Australia’s epic journey to finally create a harmonised national rail system has moved a stage closer to overcoming century-old technical inconsistencies created by political divisions and interstate rivalries.
The Australian Rail Track Corporation (ARTC) has confirmed it is actively investigating the prospect of incorporating the Sunshine State’s extensive freight rail network into the national rail system, a move that would make it simpler for train operators to move across states.
The inconsistencies between the width of rail tracks across Australia’s states are so infamous they are now almost permanently embedded as a pejorative in the vernacular of project management where the term “rail gauges” is routinely used as the prime metaphor for systemic inconsistency.
The renewed enthusiasm for national rail integration follows an agreement between federal Minister for Infrastructure and Regional Development Warren Truss and the Queensland Minister for Main Roads Scott Emerson to evaluate the benefit, or otherwise, of expanding the ARTC’s 8,500 kilometre national network.
If the ARTC and the Queensland government can establish the merits of such a move, the result could mean bringing Queensland Rail’s 6,600 kilometres of freight rail track outside south-east Queensland into the ARTC’s domain.
However Mr Truss said there were a number of factors that still need to be considered that.

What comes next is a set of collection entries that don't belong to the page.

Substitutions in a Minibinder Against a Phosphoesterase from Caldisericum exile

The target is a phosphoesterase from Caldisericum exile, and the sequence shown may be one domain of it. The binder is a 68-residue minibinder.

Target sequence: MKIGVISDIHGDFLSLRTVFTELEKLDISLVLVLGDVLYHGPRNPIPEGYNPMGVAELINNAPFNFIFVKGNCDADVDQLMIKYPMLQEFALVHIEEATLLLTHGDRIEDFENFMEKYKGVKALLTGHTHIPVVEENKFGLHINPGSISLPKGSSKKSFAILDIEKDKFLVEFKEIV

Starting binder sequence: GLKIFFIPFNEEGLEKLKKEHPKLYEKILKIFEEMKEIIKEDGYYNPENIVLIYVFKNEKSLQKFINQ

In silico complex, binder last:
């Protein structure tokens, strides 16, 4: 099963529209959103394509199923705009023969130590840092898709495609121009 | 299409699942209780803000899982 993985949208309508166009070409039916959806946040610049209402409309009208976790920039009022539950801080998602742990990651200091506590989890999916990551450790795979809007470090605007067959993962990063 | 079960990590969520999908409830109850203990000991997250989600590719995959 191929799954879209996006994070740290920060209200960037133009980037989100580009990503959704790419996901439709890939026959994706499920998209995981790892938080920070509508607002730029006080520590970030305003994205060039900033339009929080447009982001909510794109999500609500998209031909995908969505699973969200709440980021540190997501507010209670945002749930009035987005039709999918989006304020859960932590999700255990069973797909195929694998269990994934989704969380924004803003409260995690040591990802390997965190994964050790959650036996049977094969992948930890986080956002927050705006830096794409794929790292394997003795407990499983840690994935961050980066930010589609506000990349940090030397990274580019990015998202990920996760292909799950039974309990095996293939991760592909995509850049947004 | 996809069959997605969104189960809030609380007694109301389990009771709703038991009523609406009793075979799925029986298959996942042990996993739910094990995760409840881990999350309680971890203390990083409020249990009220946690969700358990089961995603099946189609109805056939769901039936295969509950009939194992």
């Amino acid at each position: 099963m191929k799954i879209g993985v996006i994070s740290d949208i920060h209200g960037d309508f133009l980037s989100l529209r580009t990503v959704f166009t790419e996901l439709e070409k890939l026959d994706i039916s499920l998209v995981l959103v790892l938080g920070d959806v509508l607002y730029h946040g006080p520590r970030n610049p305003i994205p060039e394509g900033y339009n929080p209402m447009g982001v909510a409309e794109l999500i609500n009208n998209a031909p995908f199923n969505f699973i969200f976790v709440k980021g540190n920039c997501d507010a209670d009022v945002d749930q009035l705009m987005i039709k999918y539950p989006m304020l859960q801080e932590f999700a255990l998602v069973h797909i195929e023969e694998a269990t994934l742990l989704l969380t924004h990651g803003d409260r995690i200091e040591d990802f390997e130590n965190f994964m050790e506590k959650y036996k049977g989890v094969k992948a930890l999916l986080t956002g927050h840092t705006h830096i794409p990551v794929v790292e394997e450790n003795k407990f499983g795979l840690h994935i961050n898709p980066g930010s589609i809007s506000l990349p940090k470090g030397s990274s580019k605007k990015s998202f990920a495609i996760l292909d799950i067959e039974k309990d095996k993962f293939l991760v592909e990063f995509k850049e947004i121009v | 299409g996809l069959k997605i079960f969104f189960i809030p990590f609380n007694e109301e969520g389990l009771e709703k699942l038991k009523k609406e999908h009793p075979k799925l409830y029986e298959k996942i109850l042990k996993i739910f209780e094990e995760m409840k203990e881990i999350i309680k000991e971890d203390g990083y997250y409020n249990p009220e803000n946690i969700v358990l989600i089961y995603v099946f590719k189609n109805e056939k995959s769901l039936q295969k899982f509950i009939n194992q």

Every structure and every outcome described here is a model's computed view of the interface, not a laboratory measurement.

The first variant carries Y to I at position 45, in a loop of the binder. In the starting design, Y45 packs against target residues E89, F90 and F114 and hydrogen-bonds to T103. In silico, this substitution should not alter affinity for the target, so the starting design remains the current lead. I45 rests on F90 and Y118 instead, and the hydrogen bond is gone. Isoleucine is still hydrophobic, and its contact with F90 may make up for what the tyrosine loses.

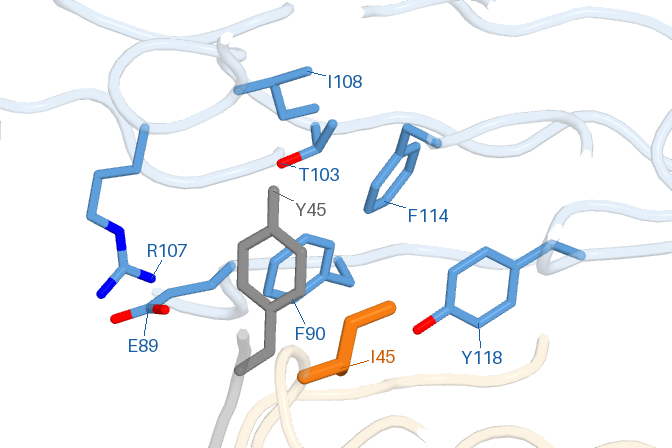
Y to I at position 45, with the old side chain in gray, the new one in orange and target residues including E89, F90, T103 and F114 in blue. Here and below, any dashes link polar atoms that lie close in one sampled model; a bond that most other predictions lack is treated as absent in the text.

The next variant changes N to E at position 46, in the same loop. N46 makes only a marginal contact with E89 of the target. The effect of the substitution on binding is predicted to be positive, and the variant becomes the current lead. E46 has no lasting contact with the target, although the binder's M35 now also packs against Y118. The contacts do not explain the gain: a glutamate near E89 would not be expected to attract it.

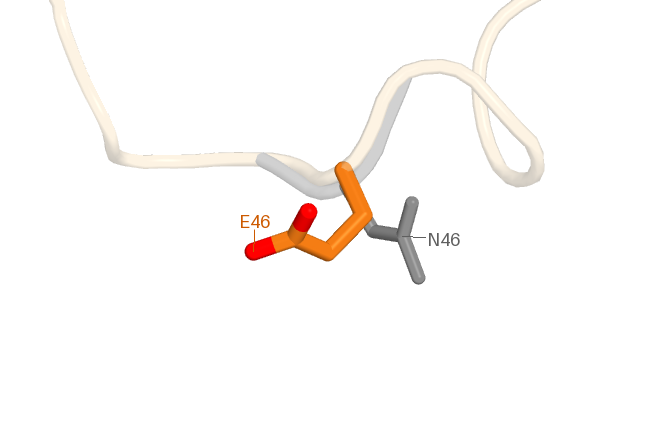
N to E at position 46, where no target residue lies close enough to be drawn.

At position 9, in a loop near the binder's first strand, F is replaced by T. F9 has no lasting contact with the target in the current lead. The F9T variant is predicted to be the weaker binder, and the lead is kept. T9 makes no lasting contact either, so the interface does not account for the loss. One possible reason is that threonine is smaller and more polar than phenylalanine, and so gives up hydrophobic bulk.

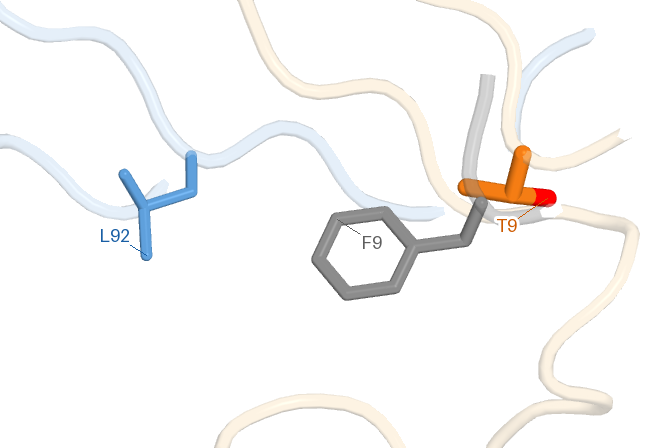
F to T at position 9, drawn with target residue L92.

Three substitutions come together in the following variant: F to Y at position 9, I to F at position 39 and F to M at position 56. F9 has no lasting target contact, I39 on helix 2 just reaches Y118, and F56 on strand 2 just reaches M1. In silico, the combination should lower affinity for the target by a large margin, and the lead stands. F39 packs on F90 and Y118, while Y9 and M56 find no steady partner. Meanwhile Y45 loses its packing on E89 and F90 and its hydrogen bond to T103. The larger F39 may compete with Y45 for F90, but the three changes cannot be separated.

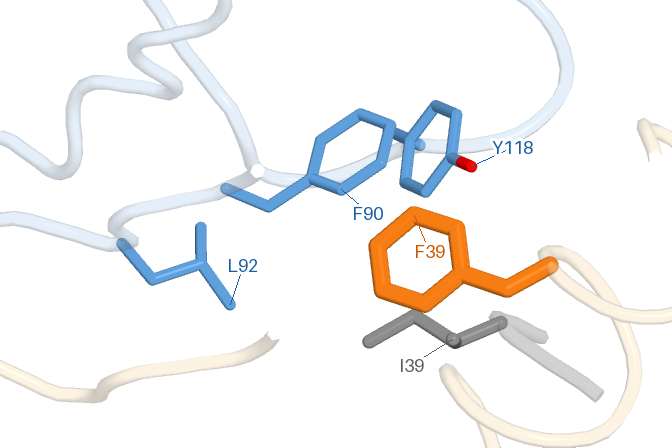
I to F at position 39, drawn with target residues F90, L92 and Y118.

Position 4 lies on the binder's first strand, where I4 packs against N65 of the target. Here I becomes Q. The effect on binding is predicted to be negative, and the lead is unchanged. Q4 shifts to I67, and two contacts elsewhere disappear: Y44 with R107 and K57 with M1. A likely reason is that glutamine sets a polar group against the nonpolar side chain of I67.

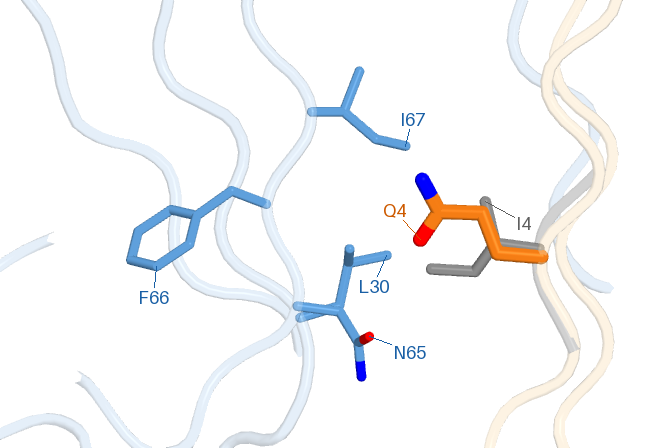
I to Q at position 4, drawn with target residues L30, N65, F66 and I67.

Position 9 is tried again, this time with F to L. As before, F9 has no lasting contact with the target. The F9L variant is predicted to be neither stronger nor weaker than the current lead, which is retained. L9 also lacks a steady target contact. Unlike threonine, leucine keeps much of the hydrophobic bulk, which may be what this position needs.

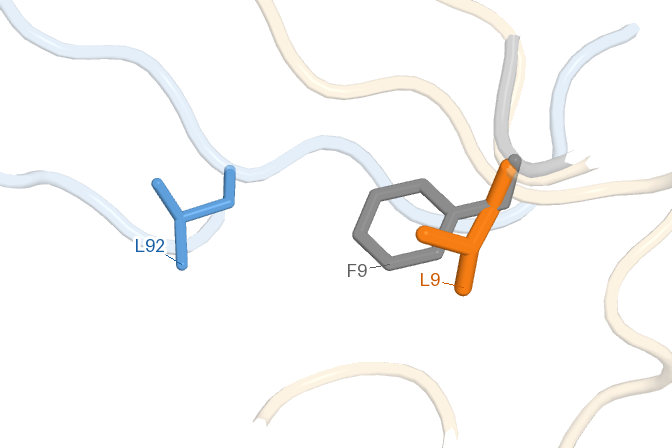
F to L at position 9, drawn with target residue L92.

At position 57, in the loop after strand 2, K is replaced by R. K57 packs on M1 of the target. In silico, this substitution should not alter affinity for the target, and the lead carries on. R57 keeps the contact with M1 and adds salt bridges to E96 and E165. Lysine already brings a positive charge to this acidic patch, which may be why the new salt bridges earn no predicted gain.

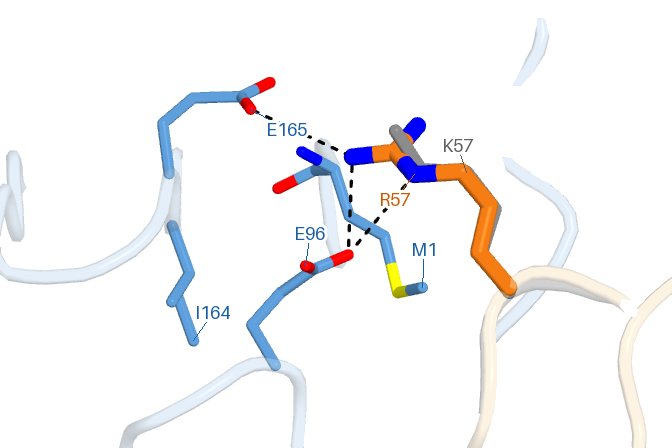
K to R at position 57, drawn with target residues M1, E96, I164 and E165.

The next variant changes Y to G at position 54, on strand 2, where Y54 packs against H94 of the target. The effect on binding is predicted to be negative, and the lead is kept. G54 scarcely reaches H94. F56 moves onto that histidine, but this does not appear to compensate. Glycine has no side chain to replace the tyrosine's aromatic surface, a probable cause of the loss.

“By no means is this a done deal, but it’s important that we have all the facts on the table,” Mr Truss said.
Mr Emerson said ARTC officers would begin working with Queensland Rail staff in late February 2014 and report back to the Queensland and Federal governments by mid-year.
“Queensland’s Moving Freight strategy shows the freight task is expected to grow by 80 per cent over the next decade and we need a rail network that can do that heavy lifting,” he said.
Importantly, the plan has been backed by the Australasian Railway Association (ARA), whose chief executive officer Bryan Nye said it’s “got to be good for Australia” because it will “enhance the control of the national train network”.
“The challenge is [Queensland’s] narrow gauge; the rest of the network is standard gauge. But over a period of time when you’re building new bridges, you probably could build new gauges to make it worthwhile,” Mr Nye said.
One of the main drivers behind the ARA’s support for bringing Queensland into the national freight rail network is the potential for a uniform upgrading of signal control systems to digital automatic signalling.
The ARTC has been working on a new digital automatic signalling system with American aerospace, defence, security and advanced technology company Lockheed Martin and Italian transportation company Ansaldo STS to create the new system.
The ARTC has dubbed this new signalling system as the as the Advanced Train Management System (ATMS) and has been valued at $100 million over its proof of concept period.
The implementation of this system will eventually mean that traditional trackside signalling will be replaced with on-board displays of ‘authorities’ to drivers, will provide precise location of trains both front and rear, and provide voice and data information to all locomotives via the Telstra 3G National Network.
“Eventually, Queensland would have had to replace its signals, but if it’s done with one unified system across Australia, there are advantages to that,” Mr Nye said.
He said the ARTC is moving in this direction as well as all the passenger networks such as Sydney Trains by replacing their “old signalling systems with modern, digital train control systems”.
On first appearances this sounds encouraging but at second glance, the reality is that a national system of various gauges is being considered and not a national network of uniform gauge infrastructure. As the original strategic proponent of the Great Australian Trunk Rail System between Melbourne and Brisbane and thence onto Australia’s north coastline, I don’t have much truck for feeble statements about a few bridges possibly being built to standard gauge proportions; sounds like half a century type idea that will soon die due to inertia. It’s more of the same; it’s the old rail WAYS seeping through.
We have to do much better than this. The Americans, Canadians, British and New Zealanders sorted out the various gauge problems well over a century ago. The Americans, after trying numerous methods of getting around their breaks of gauge, had decided by the 1850s that here was no alternative but full standardisation of their rail network. So the private railroads built their trunklines and all the connecting branch and regional lines converted to the national gauge OR became isolated. Isolation, how familiar it that here in Australia!
As my web pages point out, the GATR System is the new rail WAY: it is designed not just to service the Melbourne – Brisbane freight task but to be the backbone of a great network of transport infrastructure that will at last stitch our nation into a fully interactive, national economy.
So the government needs to adopt the broad parameters of network development and then step aside -away with the GBE’s- and let private enterprise bring in the innovators and investors with new rail WAY plans and ideas. Revamped Infrastructure Australia and the Productivity Commissions should oversee the national good and make contributory actions as seen necessary, safety or productivity wise.
This is not difficult or fanciful stuff. We have small engineering obstacles compared with competitors like the US and Canada but, as we are languishing last in the OECD’s transport productivity effort, we are paying a huge price in lost opportunities. It is actually a disgrace.